We tell ourselves that we’ll be good. But once we’ve reached the end of that nearly three-month stretch, we sometimes look back in frustration. There’s a combination of factors that go into it. Our own thinking. The powers of persuasion stores use to entice us. Recent nonfiction releases have taken an interest in these phenomena, so check out these takeaways before you take to the mall.
We make irrational spending choices
You may find it surprising, but humans are innately irrational. Daily decisions, including what we purchase, are usually not guided by logical thinking. Our emotions, expectations, and social norms heavily influence our choices, especially when it comes to spending.

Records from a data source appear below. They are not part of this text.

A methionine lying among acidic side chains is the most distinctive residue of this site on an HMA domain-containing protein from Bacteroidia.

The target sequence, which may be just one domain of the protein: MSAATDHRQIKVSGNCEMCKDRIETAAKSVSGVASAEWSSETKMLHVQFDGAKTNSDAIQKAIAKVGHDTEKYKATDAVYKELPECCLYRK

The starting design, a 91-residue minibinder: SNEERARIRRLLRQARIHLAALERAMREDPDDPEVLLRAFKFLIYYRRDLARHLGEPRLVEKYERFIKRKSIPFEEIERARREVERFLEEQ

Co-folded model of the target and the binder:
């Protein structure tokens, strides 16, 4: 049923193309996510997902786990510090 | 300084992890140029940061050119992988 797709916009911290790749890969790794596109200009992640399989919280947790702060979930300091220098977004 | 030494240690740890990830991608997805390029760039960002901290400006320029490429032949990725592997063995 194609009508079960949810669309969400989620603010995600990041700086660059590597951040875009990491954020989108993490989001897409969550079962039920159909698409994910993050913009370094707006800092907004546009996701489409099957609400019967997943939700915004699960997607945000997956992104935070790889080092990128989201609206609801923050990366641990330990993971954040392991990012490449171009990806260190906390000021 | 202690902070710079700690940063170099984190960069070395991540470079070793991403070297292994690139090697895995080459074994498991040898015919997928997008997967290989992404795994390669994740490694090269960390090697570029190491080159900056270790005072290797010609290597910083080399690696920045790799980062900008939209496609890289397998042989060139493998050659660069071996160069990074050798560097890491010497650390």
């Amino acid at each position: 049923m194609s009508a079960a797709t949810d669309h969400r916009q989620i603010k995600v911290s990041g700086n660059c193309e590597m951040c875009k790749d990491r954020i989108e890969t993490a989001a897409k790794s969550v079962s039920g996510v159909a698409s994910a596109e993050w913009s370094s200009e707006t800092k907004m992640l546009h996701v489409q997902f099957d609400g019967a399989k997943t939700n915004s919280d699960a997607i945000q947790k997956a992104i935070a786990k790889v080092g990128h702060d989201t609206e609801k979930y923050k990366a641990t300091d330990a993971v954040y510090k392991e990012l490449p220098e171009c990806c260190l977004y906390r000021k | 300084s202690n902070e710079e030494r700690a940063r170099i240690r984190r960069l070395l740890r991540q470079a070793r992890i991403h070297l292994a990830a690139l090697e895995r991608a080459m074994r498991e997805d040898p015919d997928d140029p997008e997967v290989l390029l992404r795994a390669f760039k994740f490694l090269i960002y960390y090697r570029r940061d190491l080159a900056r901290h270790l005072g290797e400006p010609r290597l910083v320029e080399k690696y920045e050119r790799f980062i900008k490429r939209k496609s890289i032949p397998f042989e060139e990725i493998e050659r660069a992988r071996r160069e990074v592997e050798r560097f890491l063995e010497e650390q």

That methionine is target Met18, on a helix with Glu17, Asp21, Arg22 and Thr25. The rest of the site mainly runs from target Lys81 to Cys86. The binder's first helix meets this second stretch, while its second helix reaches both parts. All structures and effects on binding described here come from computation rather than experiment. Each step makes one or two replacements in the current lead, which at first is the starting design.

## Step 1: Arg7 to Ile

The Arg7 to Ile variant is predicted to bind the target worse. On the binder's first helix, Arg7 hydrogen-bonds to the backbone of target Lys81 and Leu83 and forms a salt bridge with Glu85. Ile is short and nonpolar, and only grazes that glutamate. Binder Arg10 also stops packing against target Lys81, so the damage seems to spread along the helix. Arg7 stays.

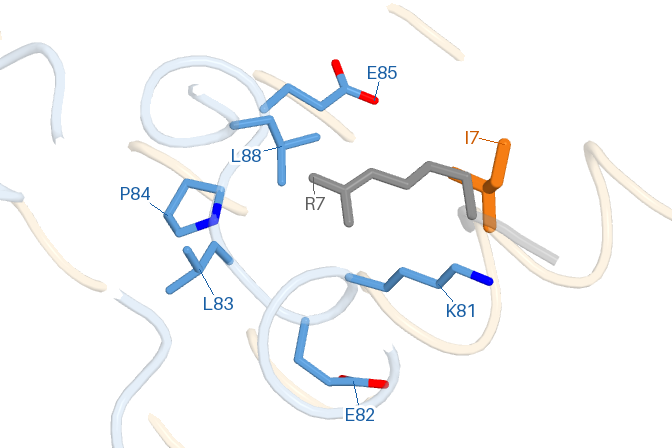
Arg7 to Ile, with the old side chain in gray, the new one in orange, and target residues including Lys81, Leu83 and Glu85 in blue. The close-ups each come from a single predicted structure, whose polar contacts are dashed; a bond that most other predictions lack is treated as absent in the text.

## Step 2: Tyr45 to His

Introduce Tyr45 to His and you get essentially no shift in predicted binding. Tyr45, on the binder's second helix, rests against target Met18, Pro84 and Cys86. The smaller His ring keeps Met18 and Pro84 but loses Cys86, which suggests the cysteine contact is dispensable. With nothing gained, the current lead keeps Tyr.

Misguided buying behavior isn’t random, we make the same mistakes over and over again, causing us to be ‘predictably irrational’ in the eyes of top MIT behavioral economist, David Ariely.
Read on if you want to know why we overstuff ourselves at the work Christmas buffet, the reason we can’t resist ‘3 for 2’ offers, and why ‘free shipping’ isn’t a gesture of goodwill.
We love freebies
‘Free’ has a powerful emotional trigger. We’ll take it, even if it’s useless. We’ll eat that extra piece of cake at work’s holiday buffet, because it’s free. Why? When we pay for an item, we take the risk of losing out and hate the feeling of disappointment. But when something is free, there is no immediate economic risk plus a heightened value.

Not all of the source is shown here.